The accelerometer and the magnetometer have separate 7-bit slave addresses on the I²C bus. The magnetometer’s slave address is fixed to 0011110b and the accelerometer’s slave address is fixed to 0011001b.
In our tests of the board, we were able to communicate with the chip at clock frequencies up to 400 kHz; higher frequencies might work but were not tested. The chip itself and carrier board do not meet of some requirements to make the device compliant with I²C fast-mode. It is missing 50 ns spike suppression on the clock and data lines, and additional pull-ups on the clock and data lines might also be necessary to achieve compliant signal timing characteristics.
- Arduino/A-Star: We have written a basic Arduino library for this LSM303 carrier board that makes it easy to interface this sensor with an Arduino or Arduino-compatible board like an A-Star. The library makes it simple to read the raw accelerometer and magnetometer data, and it has a function for computing the tilt-compensated heading for those looking to use this sensor as a tilt-compensated compass.
- mbed: There is a library for using the similar LSM303DLH with the ARM mbed development board. This library was not written and is not maintained by Pololu, and it needs to be modified slightly to work with the LSM303DLHC.

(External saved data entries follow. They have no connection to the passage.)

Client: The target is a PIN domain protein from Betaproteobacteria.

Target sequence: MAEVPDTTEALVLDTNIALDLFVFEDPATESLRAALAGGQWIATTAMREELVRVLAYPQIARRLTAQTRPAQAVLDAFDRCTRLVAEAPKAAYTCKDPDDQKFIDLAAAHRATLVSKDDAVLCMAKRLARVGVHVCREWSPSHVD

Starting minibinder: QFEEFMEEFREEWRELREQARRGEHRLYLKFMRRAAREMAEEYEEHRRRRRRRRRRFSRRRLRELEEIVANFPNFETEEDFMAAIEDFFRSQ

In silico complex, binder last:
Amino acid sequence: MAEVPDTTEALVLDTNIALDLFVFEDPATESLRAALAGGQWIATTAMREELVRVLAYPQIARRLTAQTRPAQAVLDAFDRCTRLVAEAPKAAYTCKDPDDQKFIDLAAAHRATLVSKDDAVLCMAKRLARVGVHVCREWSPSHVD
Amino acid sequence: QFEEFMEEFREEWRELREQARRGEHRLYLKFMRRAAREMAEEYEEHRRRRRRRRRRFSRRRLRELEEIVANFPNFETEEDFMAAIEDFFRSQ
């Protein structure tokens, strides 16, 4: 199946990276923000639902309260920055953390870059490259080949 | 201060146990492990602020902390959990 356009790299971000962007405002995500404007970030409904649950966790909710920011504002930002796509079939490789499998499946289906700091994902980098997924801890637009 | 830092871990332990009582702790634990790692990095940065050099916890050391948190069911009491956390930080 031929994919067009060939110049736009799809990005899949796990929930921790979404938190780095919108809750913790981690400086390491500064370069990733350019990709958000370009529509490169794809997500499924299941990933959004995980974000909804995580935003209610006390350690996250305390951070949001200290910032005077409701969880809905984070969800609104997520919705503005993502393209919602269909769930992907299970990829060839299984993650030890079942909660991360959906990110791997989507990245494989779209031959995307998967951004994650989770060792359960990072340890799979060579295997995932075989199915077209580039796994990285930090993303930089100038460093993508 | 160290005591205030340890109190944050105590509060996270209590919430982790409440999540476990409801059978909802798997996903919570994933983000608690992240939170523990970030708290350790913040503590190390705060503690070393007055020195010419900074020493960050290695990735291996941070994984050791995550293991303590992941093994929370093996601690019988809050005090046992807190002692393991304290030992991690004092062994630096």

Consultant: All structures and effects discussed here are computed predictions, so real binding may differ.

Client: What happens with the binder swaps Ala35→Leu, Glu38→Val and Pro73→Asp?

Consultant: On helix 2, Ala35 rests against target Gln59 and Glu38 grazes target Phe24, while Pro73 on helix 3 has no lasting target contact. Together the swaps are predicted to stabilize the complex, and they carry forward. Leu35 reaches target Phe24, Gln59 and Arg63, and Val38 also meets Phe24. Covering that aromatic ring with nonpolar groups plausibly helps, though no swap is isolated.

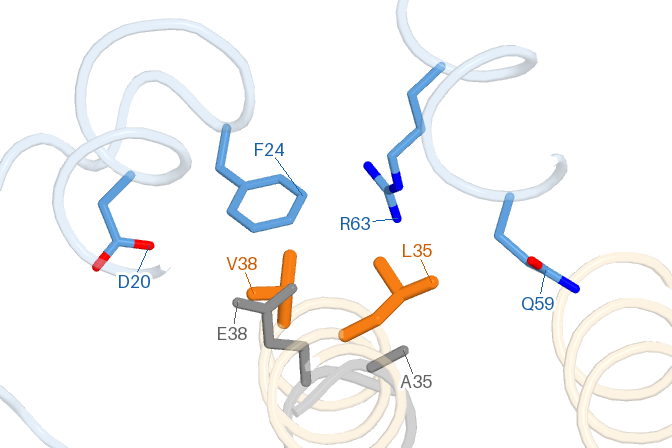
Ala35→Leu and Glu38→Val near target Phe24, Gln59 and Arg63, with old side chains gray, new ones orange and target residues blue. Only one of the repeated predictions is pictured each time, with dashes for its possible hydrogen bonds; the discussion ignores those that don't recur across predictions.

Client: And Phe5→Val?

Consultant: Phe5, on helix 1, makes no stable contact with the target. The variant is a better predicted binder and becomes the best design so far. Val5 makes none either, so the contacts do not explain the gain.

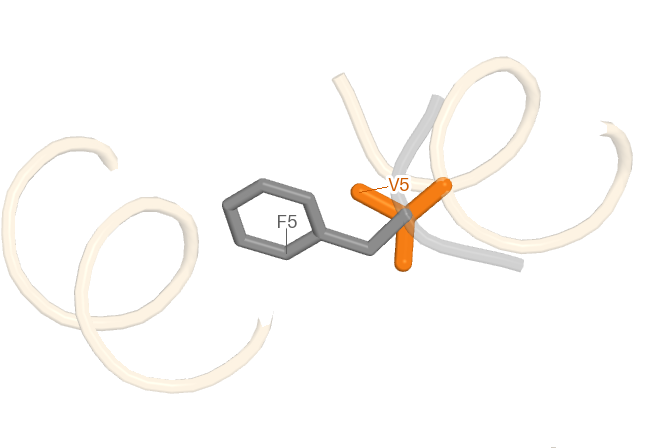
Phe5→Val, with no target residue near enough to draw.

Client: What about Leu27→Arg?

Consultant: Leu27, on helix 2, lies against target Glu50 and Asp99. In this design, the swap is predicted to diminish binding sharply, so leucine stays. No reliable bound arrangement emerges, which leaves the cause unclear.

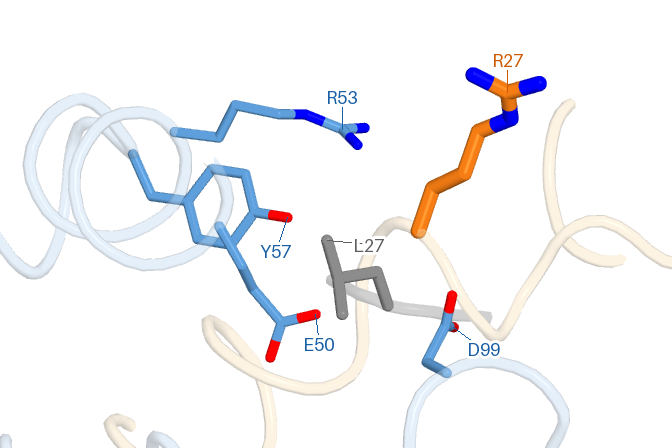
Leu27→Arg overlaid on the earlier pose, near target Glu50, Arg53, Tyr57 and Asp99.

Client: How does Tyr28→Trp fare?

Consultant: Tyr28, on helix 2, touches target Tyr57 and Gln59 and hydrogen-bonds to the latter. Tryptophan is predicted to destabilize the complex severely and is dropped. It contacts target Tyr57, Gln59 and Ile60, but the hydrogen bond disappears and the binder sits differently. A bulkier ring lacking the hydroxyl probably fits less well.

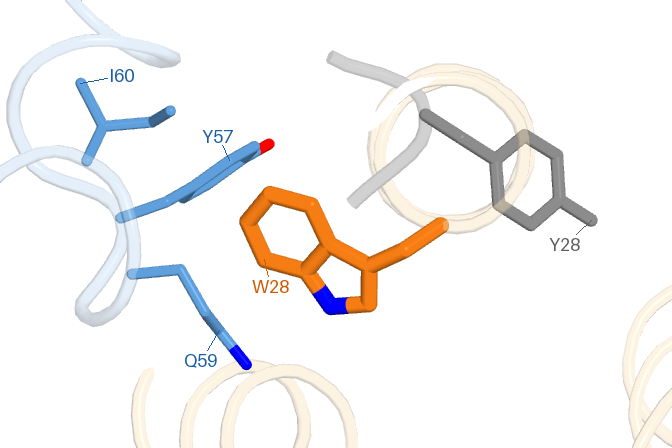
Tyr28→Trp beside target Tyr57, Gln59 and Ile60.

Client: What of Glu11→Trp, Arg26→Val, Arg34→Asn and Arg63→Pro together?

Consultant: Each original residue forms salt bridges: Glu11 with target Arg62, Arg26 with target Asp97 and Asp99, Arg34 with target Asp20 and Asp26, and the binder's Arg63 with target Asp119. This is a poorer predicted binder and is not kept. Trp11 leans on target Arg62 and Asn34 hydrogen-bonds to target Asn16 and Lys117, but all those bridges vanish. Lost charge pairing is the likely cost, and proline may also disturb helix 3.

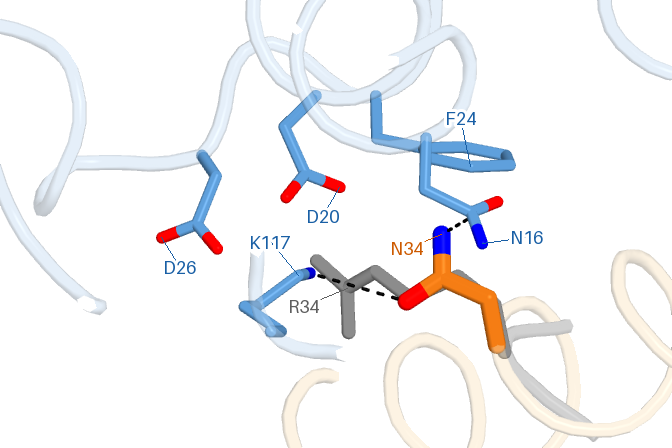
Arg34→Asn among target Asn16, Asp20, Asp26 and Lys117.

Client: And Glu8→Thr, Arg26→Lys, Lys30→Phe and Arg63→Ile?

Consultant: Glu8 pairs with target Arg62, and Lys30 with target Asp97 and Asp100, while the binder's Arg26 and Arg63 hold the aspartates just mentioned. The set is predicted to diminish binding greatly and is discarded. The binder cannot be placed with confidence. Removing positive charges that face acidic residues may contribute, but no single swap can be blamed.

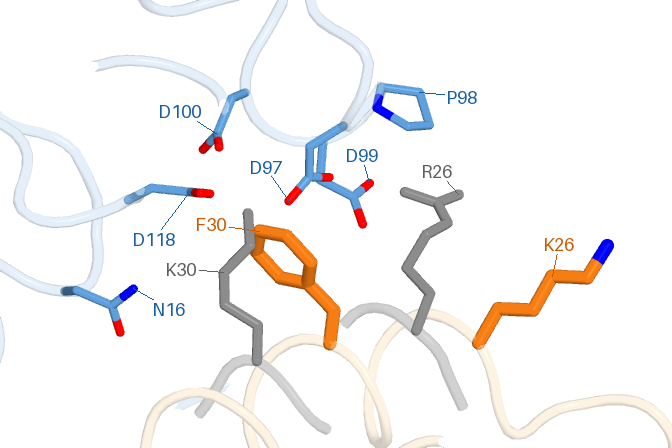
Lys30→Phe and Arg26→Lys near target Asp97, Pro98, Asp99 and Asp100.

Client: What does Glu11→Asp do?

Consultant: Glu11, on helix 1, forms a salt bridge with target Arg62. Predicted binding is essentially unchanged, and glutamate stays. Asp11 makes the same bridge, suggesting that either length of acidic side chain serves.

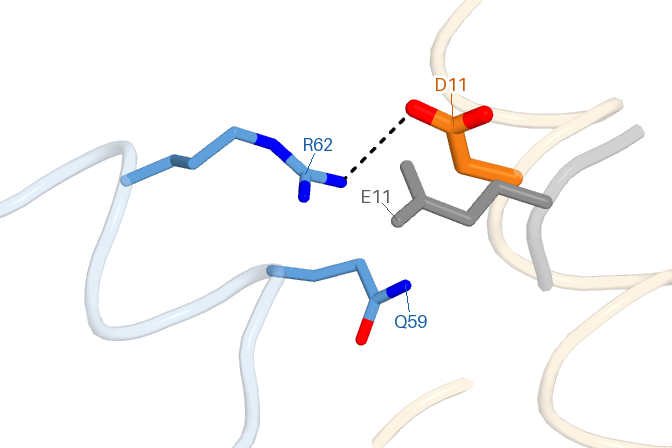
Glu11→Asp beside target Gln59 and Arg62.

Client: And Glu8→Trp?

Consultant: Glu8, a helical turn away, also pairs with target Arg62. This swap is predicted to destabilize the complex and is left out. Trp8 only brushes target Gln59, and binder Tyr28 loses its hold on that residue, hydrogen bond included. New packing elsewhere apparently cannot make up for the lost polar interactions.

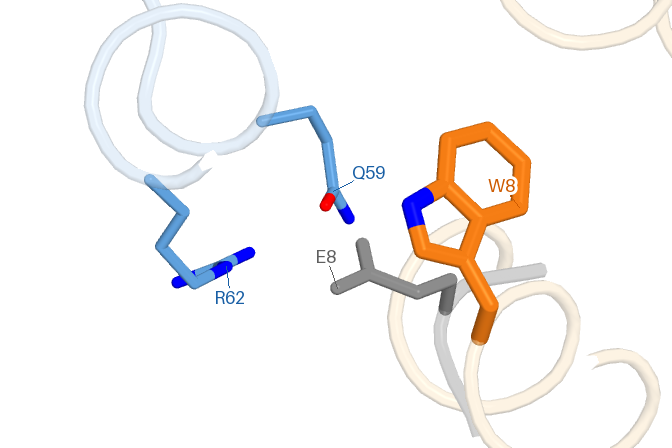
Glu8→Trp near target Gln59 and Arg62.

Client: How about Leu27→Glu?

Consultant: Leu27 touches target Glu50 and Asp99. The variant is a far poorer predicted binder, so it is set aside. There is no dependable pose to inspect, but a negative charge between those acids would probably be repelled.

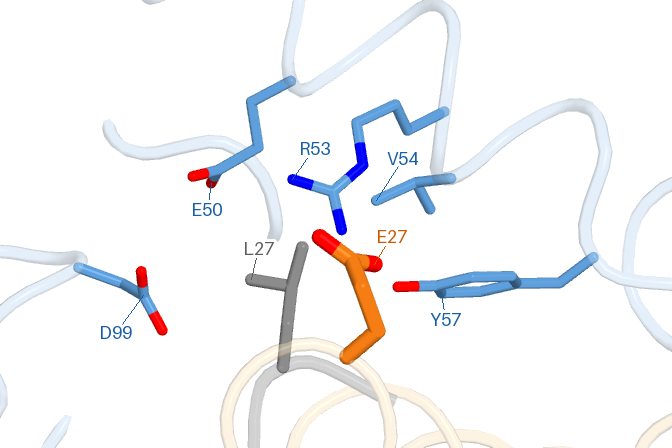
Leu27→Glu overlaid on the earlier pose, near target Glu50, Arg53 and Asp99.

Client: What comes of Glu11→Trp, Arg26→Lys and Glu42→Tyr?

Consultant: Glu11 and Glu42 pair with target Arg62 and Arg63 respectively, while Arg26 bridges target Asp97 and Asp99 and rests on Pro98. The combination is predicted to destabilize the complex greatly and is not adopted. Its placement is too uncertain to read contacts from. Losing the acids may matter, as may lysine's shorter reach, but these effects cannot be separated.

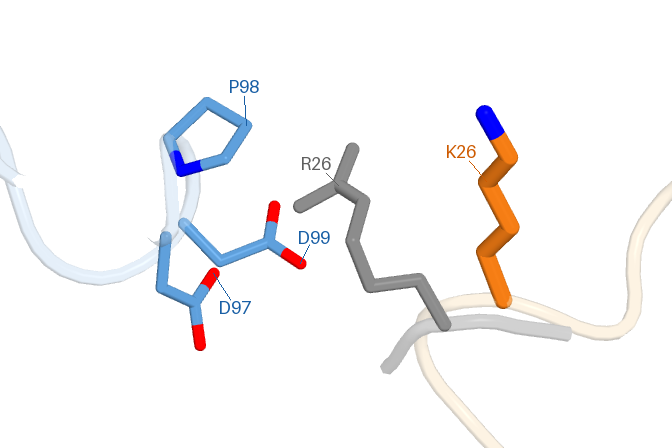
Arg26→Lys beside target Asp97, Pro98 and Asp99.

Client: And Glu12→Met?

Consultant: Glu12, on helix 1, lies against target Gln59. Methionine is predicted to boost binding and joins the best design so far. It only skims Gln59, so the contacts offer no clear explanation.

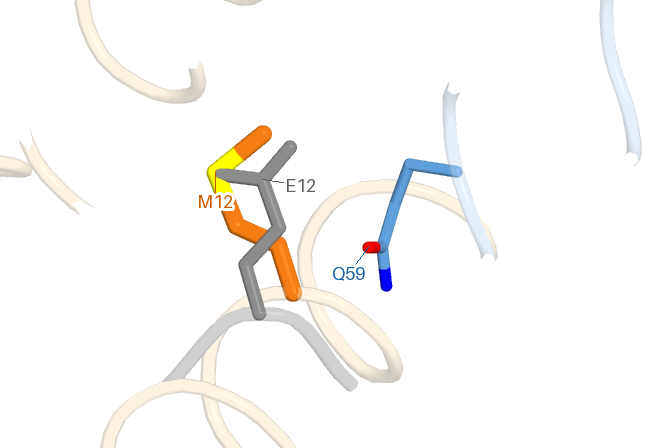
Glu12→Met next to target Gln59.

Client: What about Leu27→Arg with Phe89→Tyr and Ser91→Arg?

The datasheet provides all the information you need to use this sensor, but picking out the important details can take some time. Here are some pointers for communicating with and configuring the LSM303DLHC that we hope will get you up and running a little bit faster:
- The magnetometer and accelerometer are off by default. You have to turn them on by setting the correct configuration registers.
- The magnetometer will not update its data until all 6 data bytes have been read during a single I²C transfer. All the bytes can be read in the same transfer using the magnetometer’s automatic subaddress updating feature (this feature is enabled by default).
- The accelerometer also has an automatic subaddress updating feature, if you assert the most significant bit of the subaddress. The accelerometer does not require you to read all of the output bytes before updating by default.
- The accelerometer and magnetometer both output readings in a 16-bit format (obtained by combining the values in two 8-bit registers for each axis), but they contain a maximum of 12 bits of precision. For the accelerometer, at least the lowest 4 bits of the output values are always 0, and for the magnetometer, the highest 4 bits of the output values are always 0.
- The accelerometer gives low-resolution 10-bit readings by default (the lowest 6 bits of the output are always 0). To get the full 12-bit resolution, you must set the HR (high resolution) bit in the CTRL_REG4_A register.
- The accelerometer and magnetometer combined in this IC originate from different manufacturers, so there are fairly significant differences in their features, functionality, and interfaces.